* Exercise details
Find every line in the records below that contains "does", and copy it.
──────────────────────────────
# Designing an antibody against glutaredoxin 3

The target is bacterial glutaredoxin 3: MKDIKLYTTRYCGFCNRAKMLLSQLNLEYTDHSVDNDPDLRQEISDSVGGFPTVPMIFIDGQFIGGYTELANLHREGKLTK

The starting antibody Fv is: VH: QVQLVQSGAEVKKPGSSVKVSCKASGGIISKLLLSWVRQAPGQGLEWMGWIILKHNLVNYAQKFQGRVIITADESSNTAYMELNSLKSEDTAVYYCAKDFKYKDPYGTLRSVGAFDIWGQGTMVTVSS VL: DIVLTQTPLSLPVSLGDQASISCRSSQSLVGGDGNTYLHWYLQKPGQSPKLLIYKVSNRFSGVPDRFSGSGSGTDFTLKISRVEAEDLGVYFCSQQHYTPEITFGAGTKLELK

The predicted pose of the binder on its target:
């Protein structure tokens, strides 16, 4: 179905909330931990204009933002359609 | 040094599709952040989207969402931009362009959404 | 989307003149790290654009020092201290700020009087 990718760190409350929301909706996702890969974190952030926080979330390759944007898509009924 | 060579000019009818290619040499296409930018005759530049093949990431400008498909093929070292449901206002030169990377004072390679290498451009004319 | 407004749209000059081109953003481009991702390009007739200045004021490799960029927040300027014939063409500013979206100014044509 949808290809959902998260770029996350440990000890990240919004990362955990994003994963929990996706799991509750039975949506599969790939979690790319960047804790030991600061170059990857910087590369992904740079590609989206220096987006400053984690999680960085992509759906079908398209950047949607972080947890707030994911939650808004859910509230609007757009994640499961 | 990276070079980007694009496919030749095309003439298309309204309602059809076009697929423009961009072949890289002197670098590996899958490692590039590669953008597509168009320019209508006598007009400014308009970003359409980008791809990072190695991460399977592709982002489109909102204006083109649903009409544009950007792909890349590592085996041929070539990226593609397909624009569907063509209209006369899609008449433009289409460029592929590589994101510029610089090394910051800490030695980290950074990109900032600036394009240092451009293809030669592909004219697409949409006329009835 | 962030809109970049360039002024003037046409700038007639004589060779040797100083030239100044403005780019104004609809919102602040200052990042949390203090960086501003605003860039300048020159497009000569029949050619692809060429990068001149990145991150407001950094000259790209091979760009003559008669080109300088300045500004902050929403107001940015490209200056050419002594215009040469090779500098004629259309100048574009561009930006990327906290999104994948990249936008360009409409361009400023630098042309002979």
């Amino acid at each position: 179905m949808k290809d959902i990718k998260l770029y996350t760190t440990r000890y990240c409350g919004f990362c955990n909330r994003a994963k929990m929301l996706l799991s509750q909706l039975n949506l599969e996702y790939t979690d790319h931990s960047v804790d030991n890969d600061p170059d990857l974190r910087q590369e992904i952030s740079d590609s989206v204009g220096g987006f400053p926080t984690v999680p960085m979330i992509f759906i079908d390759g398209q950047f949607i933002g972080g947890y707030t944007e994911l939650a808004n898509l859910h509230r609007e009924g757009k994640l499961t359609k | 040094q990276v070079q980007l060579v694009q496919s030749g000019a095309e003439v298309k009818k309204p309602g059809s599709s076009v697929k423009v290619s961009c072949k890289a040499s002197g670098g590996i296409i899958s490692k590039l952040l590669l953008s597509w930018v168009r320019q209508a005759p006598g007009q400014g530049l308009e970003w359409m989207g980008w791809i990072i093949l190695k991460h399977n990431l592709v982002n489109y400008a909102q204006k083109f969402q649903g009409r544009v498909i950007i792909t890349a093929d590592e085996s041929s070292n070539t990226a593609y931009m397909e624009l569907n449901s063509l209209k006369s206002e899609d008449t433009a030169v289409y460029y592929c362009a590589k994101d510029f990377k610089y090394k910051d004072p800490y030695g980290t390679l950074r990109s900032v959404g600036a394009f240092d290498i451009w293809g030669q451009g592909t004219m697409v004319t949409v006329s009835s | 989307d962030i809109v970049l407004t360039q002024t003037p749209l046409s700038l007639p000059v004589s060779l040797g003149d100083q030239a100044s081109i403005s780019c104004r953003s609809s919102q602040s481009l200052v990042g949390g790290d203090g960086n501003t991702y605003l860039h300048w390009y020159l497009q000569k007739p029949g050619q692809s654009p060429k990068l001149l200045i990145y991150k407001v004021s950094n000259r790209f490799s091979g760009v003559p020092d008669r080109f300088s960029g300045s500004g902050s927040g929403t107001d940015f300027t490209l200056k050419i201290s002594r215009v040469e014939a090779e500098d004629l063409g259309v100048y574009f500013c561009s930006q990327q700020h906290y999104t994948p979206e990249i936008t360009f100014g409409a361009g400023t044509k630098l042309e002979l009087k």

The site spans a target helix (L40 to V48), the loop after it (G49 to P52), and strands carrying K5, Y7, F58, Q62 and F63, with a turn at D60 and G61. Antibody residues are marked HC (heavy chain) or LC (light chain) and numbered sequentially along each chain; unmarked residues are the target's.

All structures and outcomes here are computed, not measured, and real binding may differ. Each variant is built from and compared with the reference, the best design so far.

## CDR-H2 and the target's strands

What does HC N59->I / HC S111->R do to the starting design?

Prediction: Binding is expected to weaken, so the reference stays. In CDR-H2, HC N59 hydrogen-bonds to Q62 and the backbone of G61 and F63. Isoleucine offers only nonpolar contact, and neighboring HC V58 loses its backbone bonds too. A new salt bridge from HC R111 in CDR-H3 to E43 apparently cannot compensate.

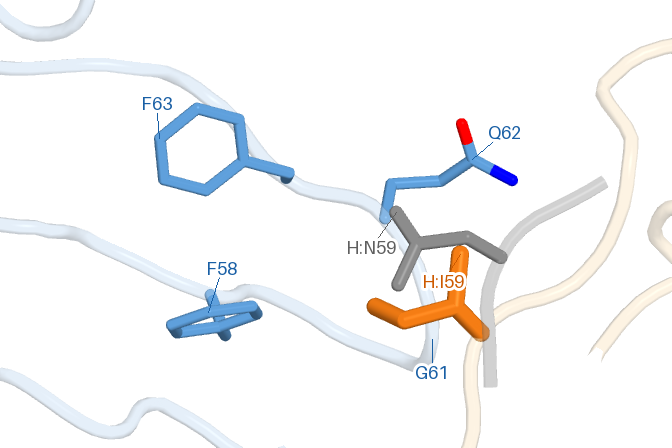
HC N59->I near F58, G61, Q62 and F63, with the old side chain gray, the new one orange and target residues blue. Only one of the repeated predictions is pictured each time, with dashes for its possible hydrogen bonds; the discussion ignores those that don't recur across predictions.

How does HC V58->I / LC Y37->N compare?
──────────────────────────────
* Written response
What does HC N59->I / HC S111->R do to the starting design?
How does HC V58->I / LC Y37->N compare?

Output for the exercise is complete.